Fernand found fame with the beverage when he transported it to New York and started serving it post-Prohibition at the St Regis Hotel’s King Cole Bar. The moniker of the drink was initially manipulated due to the owner’s distaste for the blood reference, and became known briefly as the apparently more patron-friendly Red Snapper. That name might still be familiar to bartenders, it would stick around and evolved into a Bloody Mary with gin.

Either way, Fernand’s drink was not born as we know it, it evolved before it would flourish and while other names have been attributed to its invention, it was Fernand who added other essential ingredients that give your gulp some pep.

By the 1950s the revisions over names and ingredients had settled and the Bloody Mary as we know it today was firmly in the fists of drinkers around the world. It’s no surprise it has endured, particularly as morning-after medicine. Tomatoes are a fantastically healthy vegetable, rich in lycopene and antioxidants while the vodka delivers the all-important hair of the dog. Then there’s that spicy splendor of Worcestershire sauce and infamous fiery Tabasco, with a pinch of pepper and a splash of lemon juice to get you out of bed.


The beauty of the Bloody Mary is that it’ll bend to your every whim. Want something hot? Then add a few more dashes of Tabasco. Craving something salty? Then stir it in with the stick of celery. How you have it is entirely up to you. To that end, the bar here will gladly serve variations on the theme, so if you’re struggling to get out of your pyjamas here are a couple of suggestions from the Ketel One team.
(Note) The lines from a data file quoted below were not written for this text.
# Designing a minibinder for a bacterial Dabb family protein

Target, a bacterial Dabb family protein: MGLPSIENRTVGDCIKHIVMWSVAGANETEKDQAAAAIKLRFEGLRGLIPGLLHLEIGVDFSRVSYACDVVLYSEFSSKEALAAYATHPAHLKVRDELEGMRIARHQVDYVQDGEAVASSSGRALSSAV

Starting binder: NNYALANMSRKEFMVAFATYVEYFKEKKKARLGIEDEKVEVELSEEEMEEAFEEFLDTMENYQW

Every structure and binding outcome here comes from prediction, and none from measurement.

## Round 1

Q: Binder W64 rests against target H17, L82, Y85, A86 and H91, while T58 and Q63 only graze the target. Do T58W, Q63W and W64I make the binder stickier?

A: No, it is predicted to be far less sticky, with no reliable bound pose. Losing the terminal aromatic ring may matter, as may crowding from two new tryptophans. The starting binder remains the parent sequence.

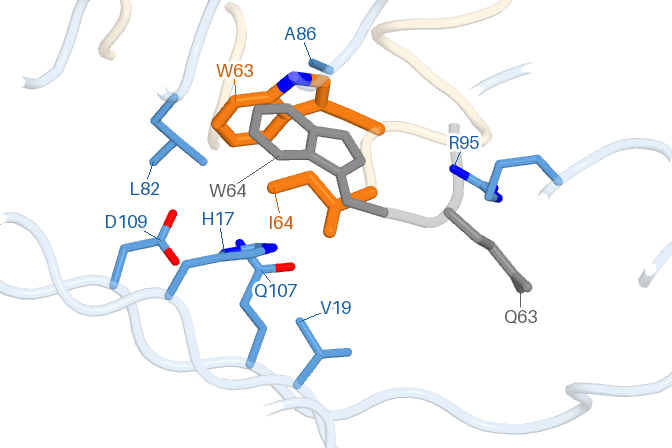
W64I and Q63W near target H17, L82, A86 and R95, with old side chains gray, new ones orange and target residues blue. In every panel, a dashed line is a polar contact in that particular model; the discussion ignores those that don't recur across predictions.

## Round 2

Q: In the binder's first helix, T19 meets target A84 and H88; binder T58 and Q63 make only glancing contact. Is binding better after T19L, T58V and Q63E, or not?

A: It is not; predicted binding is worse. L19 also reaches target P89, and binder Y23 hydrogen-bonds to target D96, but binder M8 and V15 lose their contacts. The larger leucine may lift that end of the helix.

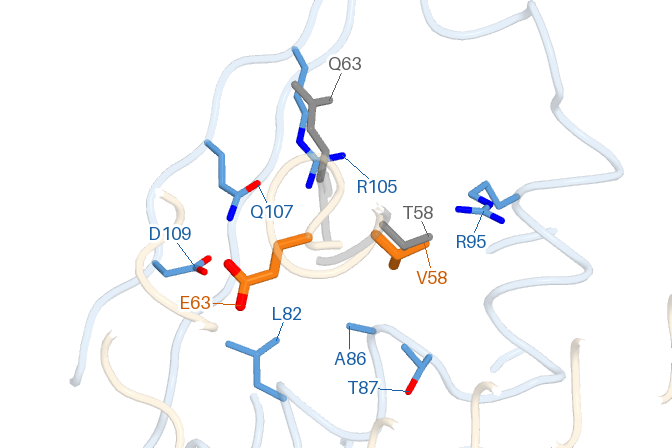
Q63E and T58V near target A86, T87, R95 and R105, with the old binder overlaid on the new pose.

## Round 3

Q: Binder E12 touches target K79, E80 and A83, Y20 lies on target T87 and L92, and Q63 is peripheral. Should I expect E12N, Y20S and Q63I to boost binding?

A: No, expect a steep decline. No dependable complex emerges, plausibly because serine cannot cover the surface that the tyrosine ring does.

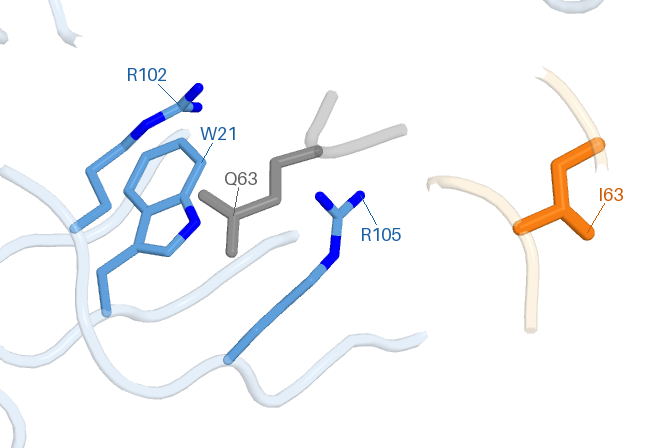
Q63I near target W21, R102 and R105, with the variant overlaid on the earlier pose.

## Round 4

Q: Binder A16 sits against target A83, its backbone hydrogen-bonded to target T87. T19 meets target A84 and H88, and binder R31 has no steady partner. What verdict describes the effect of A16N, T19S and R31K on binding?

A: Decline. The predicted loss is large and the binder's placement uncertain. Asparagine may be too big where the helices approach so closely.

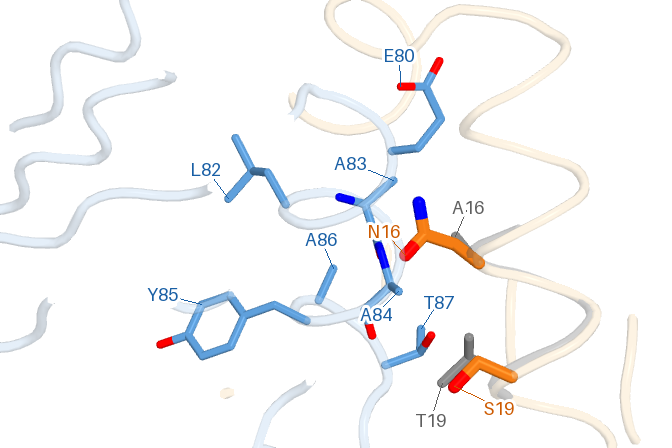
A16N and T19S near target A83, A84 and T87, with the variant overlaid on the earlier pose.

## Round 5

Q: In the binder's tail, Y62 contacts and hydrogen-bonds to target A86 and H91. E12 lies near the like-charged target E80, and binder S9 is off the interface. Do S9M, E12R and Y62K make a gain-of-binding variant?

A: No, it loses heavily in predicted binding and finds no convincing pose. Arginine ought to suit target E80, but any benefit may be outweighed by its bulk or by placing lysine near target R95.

The first is close to the standard, the second is Jimmy Barrett de Cecco’s twist, which resonated with Ketel One owner Bob Nolet.



50ml Ketel One Vodka

90ml tomato juice

20ml dry sherry

8 drops of Tabasco

4 dashes of Worcestershire sauce

2 pinches of salt

2 grinds of black pepper


1. Combine ingredients listed above

2. Add extra salt and pepper for the rim



50ml Ketel One Vodka

15ml white balsamic vinegar

15ml fresh lemon juice

Pinch of salt and pepper

1 ripe tomato


1. Slice the tomato into segments and muddle in the base of the shaker.

2. Add the rest of the ingredients.

3. Shake with ice and double strain into a chilled coupe.